8 Ne mutlu yüreği temiz olanlara! Çünkü onlar Tanrı'yı görecekler. Kimdir bu tanrı? Ki görebilmek için yüreğin temiz olması gerek. Ya da ne ilgisi var yüreğin temizliğiyle, tanrıyı görmenin? Aslında bana her zaman çok komik gelmiştir insanoğlunun tanrıyı arayışı. Çünkü aynı dine veya ideolojiye, ya da inanç sistemine diyelim, mensup olanların bile her birinin kafasındaki tanrı kavramı özgündür. Yani herkesin tanrısı kendi algılamları, istekleri, buldukları vb. ile şekillenir. Öyle ise: madem ki her kes kendi tanrısını kendi algılamlarıyla şekillendiriyorsa kendi içine baksa tanrısını görecektir. Neden göremez peki? Çünkü bakmaz. bakmak istemez. Bakamaz. Kendisi bile şekillendirmiş olsa, bilir ki o kavram temizdir. Ve kendisi kısa vadeli çıkarlar uğruna, saflığını satmaktadır. Kendi şekillendirdiği tanrıya bile ihanet eden bir aptallar güruhu. Bana şu sözü anımsatıyor: "Allah onları amaçsızlığa terketti.". Evet işte sonuç: İster içinde bulunduğunuz sistemin tanımladığı tanrı olsun isterse kendi şekillendirdiğiniz tanrı... Ona leke yakıştıramıyorsunuz. Oysa kendinizi satıyorsunuz. vaz geçseniz kendinizi kirletmekten zaten tanrının içinizde olduğunu göreceksiniz.

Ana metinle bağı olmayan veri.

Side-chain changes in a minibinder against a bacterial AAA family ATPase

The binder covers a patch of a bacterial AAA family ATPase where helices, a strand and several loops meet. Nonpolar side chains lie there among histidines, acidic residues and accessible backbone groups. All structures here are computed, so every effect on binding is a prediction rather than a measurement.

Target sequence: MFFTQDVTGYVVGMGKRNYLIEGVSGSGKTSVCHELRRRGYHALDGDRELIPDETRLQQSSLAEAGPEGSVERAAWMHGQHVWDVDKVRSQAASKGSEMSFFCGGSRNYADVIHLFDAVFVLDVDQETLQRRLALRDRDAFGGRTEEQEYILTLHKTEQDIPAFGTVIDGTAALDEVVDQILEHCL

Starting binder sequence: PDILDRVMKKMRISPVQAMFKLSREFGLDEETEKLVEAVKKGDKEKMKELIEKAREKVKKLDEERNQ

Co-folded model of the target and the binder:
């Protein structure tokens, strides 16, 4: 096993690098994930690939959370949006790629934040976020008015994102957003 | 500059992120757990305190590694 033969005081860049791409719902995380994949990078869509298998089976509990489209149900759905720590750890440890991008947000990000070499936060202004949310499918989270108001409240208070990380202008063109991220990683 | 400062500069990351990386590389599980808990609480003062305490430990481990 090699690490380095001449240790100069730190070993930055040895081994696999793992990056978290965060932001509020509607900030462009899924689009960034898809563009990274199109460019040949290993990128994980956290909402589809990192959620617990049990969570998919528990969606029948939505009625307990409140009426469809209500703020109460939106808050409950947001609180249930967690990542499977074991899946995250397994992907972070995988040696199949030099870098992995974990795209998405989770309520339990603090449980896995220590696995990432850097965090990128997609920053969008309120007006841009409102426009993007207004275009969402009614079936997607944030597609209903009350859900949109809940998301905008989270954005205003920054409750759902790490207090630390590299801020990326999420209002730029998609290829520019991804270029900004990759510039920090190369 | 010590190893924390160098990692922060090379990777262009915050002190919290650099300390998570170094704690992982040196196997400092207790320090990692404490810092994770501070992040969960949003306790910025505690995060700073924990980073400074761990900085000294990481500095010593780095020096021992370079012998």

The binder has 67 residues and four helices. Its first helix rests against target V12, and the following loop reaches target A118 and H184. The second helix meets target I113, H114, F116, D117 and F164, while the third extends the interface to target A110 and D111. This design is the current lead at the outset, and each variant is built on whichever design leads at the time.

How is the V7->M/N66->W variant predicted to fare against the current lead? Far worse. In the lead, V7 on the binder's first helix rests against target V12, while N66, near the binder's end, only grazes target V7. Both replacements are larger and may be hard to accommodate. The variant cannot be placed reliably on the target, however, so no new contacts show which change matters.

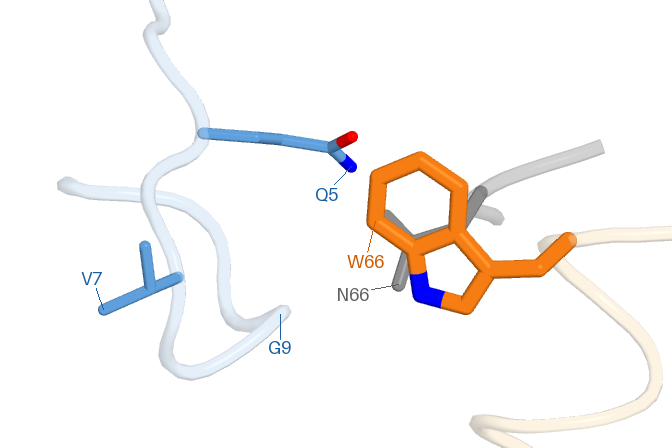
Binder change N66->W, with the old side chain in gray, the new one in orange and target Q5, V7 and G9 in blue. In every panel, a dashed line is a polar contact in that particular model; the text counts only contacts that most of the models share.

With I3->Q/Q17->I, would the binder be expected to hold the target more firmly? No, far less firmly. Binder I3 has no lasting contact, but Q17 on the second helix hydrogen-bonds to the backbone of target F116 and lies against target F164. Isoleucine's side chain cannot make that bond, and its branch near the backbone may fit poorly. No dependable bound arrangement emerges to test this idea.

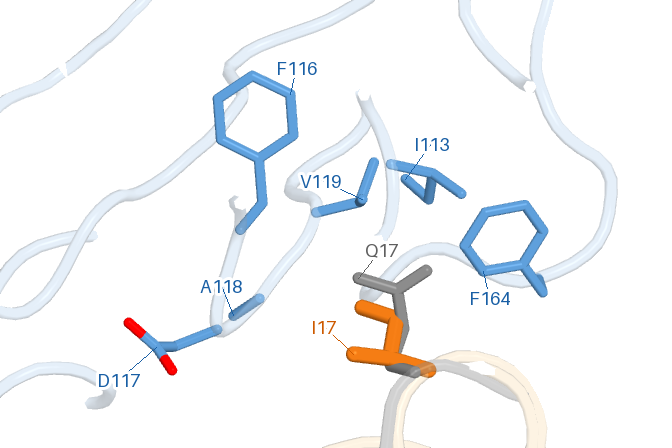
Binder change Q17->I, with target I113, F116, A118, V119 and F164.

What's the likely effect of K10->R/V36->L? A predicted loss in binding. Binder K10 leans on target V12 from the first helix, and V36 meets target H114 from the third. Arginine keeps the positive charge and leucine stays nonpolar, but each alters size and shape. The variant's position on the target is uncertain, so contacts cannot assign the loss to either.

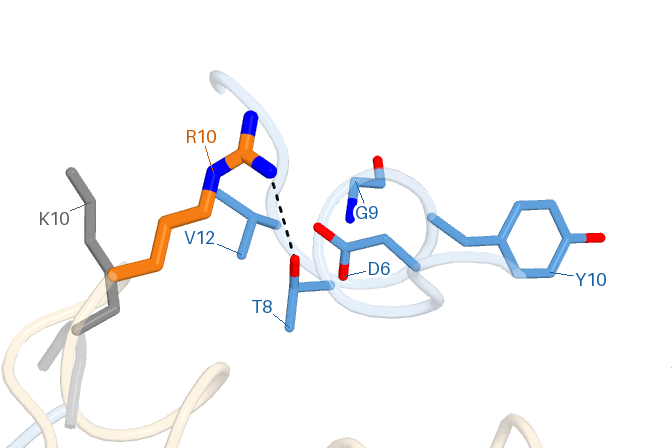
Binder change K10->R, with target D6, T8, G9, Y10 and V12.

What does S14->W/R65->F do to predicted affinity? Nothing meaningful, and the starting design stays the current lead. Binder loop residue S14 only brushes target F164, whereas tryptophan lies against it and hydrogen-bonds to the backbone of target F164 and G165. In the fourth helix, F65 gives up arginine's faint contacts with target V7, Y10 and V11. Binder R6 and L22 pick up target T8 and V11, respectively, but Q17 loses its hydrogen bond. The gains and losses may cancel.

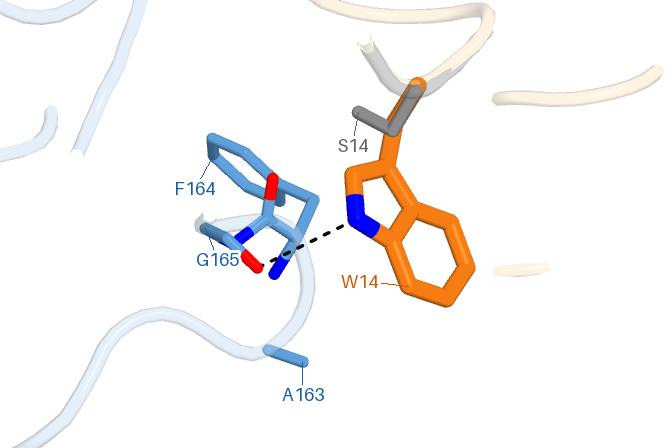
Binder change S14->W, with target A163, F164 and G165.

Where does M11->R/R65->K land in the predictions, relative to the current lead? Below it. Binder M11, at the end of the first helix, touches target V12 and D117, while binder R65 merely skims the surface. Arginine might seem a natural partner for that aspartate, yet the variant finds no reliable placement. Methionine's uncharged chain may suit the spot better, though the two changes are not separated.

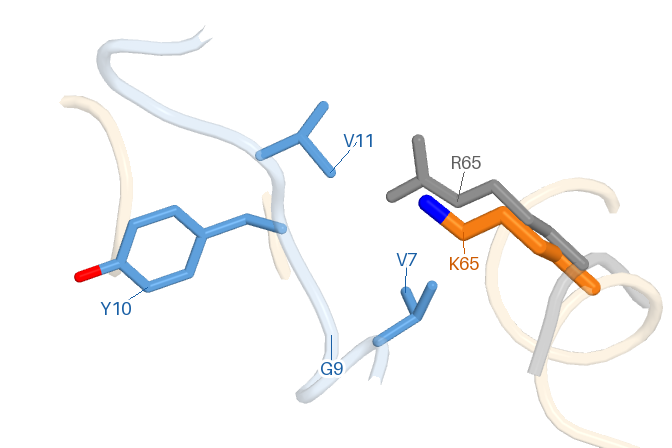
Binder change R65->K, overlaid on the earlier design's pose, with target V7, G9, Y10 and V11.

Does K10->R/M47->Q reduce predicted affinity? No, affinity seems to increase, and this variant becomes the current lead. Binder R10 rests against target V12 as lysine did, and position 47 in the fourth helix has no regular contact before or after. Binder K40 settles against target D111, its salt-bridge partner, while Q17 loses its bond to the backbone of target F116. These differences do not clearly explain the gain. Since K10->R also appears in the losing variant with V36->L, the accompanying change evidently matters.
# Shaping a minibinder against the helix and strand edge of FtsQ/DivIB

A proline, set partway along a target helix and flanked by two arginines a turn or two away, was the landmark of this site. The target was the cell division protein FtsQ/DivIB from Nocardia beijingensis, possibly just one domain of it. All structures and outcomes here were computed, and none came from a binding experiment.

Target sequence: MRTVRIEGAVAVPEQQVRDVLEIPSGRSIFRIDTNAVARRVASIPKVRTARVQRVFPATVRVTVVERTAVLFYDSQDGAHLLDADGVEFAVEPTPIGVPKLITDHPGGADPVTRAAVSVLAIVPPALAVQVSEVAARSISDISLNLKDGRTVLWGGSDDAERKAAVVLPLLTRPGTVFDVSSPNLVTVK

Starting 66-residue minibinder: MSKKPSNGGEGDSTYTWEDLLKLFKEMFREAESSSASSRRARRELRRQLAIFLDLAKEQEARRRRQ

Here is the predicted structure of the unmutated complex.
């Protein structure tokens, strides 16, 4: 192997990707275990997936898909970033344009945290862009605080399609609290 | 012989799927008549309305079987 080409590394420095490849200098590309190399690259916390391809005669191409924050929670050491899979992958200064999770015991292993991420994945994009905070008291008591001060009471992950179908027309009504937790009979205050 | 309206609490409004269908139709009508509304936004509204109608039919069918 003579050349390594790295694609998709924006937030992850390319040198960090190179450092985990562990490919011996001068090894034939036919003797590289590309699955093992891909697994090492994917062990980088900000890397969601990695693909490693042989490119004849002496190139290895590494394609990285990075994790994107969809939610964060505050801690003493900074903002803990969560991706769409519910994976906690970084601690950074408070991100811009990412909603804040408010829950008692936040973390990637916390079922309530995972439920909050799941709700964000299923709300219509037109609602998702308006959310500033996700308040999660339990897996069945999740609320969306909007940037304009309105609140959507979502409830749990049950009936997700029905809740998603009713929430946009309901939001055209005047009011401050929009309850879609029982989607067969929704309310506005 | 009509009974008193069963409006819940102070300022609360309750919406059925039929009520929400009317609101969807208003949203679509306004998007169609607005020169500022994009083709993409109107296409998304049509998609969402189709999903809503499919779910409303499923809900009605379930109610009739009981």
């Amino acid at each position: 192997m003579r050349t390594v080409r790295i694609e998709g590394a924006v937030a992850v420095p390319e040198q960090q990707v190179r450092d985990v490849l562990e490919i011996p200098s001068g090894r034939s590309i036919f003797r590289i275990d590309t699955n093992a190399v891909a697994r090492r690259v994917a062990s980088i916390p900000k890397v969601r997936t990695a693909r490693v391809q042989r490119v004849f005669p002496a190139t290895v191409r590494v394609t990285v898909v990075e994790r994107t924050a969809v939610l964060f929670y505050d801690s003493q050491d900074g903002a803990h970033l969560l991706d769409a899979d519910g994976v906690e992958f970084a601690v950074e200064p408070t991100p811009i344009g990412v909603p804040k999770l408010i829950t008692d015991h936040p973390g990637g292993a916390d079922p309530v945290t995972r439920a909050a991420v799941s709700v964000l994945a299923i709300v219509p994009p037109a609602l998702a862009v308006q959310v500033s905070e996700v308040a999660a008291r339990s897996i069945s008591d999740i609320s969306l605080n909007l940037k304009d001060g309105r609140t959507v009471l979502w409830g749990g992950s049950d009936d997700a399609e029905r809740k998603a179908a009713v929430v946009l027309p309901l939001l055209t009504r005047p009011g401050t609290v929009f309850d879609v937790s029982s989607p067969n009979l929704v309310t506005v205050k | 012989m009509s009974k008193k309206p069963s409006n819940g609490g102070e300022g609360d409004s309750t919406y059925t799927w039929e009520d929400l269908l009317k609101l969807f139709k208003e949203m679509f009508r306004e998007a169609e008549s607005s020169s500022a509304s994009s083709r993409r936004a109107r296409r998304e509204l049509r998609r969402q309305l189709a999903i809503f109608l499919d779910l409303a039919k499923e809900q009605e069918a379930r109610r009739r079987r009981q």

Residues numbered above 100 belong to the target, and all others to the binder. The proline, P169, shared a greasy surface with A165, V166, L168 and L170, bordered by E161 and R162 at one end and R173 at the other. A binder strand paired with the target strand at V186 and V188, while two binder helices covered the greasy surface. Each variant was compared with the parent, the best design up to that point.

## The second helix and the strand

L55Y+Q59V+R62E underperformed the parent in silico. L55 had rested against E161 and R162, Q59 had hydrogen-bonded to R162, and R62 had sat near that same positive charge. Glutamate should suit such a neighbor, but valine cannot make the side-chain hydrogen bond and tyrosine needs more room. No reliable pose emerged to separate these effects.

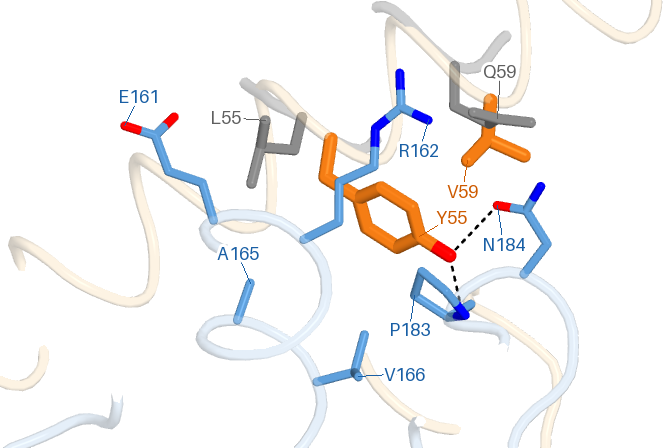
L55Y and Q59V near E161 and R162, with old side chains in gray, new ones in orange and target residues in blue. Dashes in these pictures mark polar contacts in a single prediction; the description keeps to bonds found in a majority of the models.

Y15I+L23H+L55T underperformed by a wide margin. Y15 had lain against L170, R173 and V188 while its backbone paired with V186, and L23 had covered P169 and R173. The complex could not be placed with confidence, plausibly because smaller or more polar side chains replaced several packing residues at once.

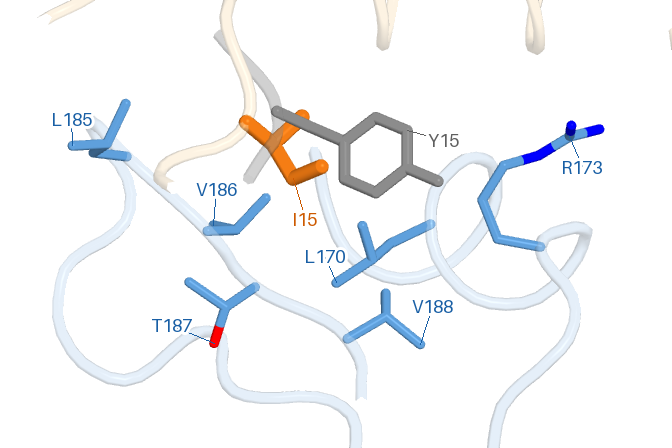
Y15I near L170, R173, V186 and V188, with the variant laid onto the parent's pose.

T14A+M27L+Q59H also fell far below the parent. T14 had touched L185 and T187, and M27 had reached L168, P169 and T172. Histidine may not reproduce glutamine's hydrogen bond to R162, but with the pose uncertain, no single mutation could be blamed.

9 Ne mutlu barışı sağlayanlara! Çünkü onlara Tanrı oğulları denecek. Başka bir sonuç beklenebilir mi ki? Önceki notları anımsarsak: Ruhta yoksul, yaslı, yumuşak huylu, doğruluğa acıkıp susayan, merhametli ve yüreği temiz değilseniz barış sağlayamazsınız. Çünkü arzulayacağınız barış sizin çıkarlarınıza hizmet etmek zorundadır. Yok eğer gerçek bir barış arzularsanız ve öncesinde saydığımız niteliklere de sahipseniz zaten barışı arzulayan olamazsınız. Barışı sağlarsınız. Ki bu da anormaldir (mevcut sisteme göre) ve mutlaka sorgulanır. İşine gelmeyenler dahil, sizi yok etmek isteyenler dahil, her kes istisnasız kabul edecektir ki göktensiniz. Çünkü yer (mevcut düzen) böylesi bir örneğe sahip değildir. Öyleyse barışı sağlayan yerden değildir.